Oxidation of arsenopyrite and deposition of gold on the oxidized surfaces: A scanning probe microscopy, tunneling spectroscopy and XPS study

Abstract

We have used ex situ atomic force microscopy (AFM), scanning tunneling microscopy and spectroscopy (STM/STS) and X-ray photoelectron spectroscopy (XPS) to study the surfaces of natural arsenopyrite samples that were electrochemically polarized in 1 M HCl, or leached in acidic solutions containing ferric iron salts, and then reacted with aqueous gold (III) chloride at ambient temperatures. For arsenopyrite oxidized on a positive-going potential sweep, progressively increasing amounts of surface Fe(III)–O and As–O species, and of S/Fe and S/As ratios in a non-stoichiometric sulfidic layer were found.
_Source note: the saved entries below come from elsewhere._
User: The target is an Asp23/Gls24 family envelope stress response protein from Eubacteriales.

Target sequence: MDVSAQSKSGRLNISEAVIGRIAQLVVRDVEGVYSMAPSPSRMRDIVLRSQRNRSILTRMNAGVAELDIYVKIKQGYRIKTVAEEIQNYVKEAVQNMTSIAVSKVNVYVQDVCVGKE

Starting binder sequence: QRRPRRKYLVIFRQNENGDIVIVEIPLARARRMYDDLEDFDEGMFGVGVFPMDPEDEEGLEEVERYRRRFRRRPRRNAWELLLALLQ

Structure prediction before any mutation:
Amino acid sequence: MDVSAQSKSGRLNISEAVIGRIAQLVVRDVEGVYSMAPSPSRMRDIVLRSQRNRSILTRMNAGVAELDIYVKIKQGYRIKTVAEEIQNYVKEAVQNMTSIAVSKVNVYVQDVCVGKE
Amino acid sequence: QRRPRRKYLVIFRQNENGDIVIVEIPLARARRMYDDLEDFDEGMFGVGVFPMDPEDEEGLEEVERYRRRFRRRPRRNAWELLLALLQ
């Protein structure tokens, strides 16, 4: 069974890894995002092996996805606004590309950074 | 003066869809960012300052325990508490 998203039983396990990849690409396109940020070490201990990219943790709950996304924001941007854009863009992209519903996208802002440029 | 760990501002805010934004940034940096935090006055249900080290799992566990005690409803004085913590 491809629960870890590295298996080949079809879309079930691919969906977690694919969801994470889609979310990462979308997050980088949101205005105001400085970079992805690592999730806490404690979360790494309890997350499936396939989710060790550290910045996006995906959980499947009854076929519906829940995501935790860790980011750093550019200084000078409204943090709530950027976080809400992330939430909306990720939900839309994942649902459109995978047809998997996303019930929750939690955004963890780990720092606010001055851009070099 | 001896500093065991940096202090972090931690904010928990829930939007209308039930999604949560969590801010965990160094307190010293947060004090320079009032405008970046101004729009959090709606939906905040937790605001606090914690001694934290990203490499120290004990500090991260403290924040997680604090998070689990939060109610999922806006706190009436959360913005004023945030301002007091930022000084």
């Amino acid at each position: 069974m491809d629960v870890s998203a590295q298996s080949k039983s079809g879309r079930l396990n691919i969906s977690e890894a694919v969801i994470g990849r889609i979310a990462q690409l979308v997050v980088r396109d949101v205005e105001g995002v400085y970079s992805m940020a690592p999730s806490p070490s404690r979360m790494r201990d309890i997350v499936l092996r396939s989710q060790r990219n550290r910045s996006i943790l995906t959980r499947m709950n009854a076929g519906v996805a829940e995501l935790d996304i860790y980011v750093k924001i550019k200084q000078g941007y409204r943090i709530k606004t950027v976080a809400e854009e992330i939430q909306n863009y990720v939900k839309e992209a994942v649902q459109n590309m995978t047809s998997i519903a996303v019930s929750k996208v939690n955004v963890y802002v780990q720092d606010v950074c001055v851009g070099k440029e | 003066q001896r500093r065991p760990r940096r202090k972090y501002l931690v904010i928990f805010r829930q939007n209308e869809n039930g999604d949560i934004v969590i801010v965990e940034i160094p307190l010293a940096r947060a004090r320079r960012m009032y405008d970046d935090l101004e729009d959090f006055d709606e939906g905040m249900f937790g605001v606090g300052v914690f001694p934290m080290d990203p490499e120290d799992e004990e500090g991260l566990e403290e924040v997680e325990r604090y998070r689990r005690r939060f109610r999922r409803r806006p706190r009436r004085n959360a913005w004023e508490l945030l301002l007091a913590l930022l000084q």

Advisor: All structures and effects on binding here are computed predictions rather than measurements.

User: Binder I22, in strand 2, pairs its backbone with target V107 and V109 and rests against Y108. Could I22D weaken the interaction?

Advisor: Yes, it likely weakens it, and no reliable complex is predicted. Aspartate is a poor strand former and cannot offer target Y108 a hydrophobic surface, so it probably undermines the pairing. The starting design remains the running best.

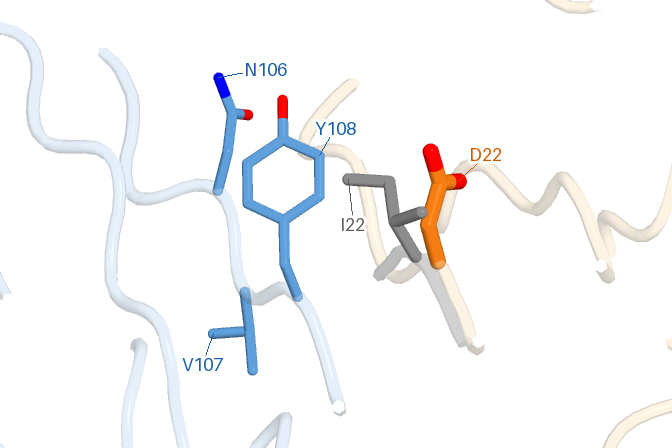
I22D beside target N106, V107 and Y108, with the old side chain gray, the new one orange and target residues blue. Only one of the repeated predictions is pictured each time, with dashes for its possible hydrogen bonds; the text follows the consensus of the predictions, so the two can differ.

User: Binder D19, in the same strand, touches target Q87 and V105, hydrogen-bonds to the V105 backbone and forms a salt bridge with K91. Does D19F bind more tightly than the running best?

The products formed in the sweep to a potential of 0.6 V (Ag/AgCl) of the passivity region are shaped in about 100 nm protrusions of two sorts, which are arranged in micrometer-size separate areas, while they are largely mixed at higher, “transpassive” potentials. The quantities of surface alteration substances notably decrease after leaching in ferric chloride and ferric sulfate acidic solutions. Passivation of arsenopyrite was suggested to associate with the disordered, metal-deficient surface layer having moderate excess of sulfur rather than with the products of arsenopyrite oxidation. Exposure of arsenopyrite to 10 −5–10 −3 M AuCl 4 - (pH 2) solutions results in the deposition of 8–50 nm gold particles; only a small fraction of the gold is present as Au(I)–S species. The electrochemical oxidation at 0.6 V or ageing of arsenopyrite in air promotes the subsequent gold deposition; in contrast, the amount of Au deposited on arsenopyrite that was treated by leaching in ferric chloride and sulfate solutions was about 10 times smaller than with polished arsenopyrite samples. It has been concluded that reducing agents formed as intermediates of arsenopyrite decomposition facilitate the Au 0 cementation although other factors related to the surface state of the arsenopyrite play a role as well. A decrease in the tunneling current magnitudes with decreasing the Au 0 particle size has been revealed using STS. This effect along with the increase by 0.2–0.5 eV in the XPS Au 4f binding energies were tentatively ascribed to retarding the electron transitions by emerging electrostatic charge on gold nanoparticles (Coulomb blockade). Possible mechanisms for the effects, and their potential role in the deposition and hydrometallurgy of “invisible” gold are discussed.